*** Begin section ***
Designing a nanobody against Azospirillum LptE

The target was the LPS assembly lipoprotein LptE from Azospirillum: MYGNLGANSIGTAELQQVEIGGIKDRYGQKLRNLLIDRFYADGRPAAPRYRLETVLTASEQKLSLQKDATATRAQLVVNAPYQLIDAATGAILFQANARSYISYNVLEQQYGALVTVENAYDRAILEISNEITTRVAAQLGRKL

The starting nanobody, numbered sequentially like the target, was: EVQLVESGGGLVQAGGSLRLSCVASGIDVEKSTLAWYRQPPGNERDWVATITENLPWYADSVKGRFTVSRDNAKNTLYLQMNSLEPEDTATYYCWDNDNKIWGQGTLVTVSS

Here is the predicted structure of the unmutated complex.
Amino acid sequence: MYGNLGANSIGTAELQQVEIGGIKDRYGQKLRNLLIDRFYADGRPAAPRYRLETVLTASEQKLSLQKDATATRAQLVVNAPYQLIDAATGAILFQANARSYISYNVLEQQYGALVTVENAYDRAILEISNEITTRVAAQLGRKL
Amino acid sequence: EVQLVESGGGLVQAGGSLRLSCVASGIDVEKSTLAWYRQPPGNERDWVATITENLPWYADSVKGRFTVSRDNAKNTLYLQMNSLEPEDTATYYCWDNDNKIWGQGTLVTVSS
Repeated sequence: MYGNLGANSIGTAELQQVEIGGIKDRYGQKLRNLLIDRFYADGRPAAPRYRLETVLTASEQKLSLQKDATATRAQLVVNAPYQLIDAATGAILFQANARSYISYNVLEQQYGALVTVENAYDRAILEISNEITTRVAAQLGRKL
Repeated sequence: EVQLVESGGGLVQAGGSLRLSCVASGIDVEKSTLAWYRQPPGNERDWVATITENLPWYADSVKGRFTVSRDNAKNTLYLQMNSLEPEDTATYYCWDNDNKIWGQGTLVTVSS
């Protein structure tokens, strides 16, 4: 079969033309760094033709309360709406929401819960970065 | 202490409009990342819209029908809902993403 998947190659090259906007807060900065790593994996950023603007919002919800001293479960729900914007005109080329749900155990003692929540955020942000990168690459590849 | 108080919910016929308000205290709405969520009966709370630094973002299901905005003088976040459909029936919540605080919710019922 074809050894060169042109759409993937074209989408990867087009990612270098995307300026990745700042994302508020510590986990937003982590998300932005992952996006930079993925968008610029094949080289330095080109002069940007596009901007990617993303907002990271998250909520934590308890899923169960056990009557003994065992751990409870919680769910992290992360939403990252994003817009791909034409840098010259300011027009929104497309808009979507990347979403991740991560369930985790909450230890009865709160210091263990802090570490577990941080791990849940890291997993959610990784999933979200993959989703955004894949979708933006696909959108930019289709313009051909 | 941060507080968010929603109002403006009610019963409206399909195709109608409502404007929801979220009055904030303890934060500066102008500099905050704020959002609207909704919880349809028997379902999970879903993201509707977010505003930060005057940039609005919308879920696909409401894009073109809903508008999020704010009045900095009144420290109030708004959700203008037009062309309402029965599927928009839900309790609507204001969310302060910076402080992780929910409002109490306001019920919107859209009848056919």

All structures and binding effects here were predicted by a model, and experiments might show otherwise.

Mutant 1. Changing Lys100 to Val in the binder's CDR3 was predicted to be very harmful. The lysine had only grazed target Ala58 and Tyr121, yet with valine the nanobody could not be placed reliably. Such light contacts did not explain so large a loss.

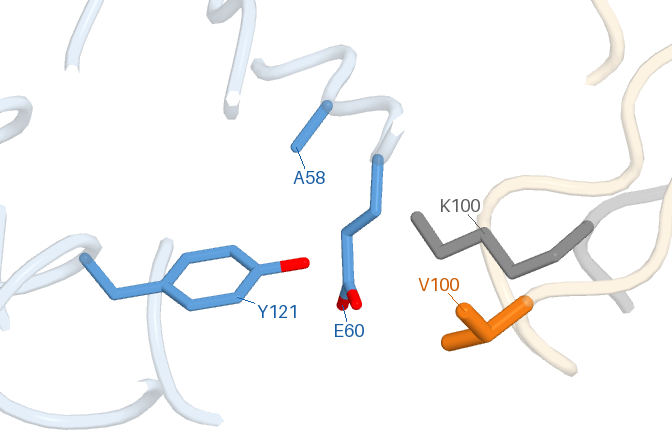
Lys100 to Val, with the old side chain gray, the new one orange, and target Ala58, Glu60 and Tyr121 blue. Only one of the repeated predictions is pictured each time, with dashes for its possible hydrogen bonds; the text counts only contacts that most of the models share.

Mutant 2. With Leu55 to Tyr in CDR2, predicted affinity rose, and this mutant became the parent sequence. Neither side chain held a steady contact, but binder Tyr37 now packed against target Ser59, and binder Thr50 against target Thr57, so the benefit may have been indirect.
*** End section ***
*** Begin section ***
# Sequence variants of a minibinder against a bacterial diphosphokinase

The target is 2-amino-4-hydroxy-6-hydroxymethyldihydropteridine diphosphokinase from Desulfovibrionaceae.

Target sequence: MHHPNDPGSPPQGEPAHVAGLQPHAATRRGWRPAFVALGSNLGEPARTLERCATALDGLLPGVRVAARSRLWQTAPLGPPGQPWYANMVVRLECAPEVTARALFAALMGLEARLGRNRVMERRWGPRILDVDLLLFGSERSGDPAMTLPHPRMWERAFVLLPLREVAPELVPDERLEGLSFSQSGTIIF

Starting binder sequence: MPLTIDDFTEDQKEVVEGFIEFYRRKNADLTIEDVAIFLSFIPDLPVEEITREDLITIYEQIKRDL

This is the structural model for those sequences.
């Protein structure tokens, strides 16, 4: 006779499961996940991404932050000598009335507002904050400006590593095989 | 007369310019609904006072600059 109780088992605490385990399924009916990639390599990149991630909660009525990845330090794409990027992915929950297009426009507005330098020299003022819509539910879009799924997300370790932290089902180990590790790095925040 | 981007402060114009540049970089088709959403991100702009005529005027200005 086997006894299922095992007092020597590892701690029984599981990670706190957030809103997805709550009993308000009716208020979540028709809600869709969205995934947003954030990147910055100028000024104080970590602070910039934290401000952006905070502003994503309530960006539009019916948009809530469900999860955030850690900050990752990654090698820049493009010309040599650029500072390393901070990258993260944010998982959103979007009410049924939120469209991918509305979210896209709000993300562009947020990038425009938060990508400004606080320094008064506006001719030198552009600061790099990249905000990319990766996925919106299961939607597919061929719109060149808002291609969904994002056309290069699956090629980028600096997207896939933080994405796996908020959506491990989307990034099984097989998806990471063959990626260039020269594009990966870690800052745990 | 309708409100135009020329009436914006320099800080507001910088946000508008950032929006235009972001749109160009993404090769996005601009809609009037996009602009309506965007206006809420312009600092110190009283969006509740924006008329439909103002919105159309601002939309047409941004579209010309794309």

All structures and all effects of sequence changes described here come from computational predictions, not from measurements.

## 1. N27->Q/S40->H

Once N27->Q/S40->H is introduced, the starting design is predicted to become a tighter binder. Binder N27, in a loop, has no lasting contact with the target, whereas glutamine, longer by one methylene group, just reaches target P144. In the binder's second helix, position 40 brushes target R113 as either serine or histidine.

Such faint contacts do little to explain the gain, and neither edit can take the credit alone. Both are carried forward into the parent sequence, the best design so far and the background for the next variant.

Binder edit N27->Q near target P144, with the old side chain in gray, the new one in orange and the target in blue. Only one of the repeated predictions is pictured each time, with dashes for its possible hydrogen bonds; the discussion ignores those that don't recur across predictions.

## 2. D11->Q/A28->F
*** End section ***
*** Begin section ***
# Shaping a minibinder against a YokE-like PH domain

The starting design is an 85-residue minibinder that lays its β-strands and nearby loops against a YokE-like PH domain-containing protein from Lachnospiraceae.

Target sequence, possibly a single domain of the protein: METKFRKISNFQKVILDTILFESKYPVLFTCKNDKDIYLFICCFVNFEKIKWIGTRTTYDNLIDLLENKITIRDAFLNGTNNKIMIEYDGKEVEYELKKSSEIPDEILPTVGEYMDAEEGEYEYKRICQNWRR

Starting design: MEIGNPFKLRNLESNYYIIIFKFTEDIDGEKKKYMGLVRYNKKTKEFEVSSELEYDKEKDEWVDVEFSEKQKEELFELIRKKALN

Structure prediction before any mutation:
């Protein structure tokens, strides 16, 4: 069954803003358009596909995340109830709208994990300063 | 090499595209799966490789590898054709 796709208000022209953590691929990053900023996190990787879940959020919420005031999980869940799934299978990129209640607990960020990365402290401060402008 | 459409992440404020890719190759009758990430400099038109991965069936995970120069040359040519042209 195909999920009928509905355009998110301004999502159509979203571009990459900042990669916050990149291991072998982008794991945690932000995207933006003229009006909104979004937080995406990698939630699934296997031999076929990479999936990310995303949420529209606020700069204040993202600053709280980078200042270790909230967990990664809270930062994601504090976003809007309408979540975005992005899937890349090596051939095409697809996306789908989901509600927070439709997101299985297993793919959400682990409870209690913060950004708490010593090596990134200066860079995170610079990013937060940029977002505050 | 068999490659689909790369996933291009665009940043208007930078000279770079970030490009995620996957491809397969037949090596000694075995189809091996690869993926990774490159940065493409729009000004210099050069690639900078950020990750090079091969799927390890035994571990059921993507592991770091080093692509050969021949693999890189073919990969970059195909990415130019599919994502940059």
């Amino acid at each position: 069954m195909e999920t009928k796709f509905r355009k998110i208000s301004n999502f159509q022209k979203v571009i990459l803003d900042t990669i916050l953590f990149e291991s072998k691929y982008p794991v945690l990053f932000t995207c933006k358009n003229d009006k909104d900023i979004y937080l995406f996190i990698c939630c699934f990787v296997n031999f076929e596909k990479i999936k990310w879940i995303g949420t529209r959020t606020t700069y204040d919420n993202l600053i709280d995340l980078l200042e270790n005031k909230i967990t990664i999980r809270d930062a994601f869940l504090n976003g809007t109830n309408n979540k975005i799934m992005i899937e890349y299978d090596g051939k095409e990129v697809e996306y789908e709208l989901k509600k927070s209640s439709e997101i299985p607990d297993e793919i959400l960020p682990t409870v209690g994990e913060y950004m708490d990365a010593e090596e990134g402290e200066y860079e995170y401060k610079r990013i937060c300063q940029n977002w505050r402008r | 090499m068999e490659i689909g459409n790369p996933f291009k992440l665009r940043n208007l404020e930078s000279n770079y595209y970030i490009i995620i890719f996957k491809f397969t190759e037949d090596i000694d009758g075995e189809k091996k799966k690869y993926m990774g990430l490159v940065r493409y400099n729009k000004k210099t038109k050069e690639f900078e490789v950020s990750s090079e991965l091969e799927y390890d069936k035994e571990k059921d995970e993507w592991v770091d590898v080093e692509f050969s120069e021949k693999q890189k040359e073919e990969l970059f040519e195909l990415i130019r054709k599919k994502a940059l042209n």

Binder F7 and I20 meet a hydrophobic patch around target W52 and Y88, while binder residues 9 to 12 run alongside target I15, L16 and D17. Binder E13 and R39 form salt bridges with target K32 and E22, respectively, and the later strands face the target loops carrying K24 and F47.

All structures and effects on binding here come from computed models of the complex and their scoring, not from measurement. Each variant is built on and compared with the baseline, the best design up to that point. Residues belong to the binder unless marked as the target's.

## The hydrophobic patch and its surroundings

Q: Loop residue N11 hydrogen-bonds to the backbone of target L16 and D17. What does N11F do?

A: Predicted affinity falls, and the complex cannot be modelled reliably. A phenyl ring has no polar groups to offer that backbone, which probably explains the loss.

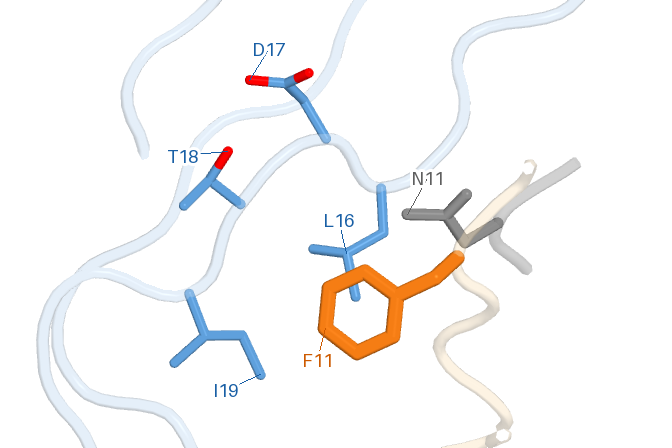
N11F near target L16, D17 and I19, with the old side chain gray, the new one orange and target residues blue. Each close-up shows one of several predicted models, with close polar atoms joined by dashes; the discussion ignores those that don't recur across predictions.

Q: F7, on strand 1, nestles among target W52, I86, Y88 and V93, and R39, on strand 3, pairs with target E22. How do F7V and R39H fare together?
*** End section ***
Bring together all lines in the records where the word "possible" is found.

= Output =
Lys100 to Val, with the old side chain gray, the new one orange, and target Ala58, Glu60 and Tyr121 blue. Only one of the repeated predictions is pictured each time, with dashes for its possible hydrogen bonds; the text counts only contacts that most of the models share.
Binder edit N27->Q near target P144, with the old side chain in gray, the new one in orange and the target in blue. Only one of the repeated predictions is pictured each time, with dashes for its possible hydrogen bonds; the discussion ignores those that don't recur across predictions.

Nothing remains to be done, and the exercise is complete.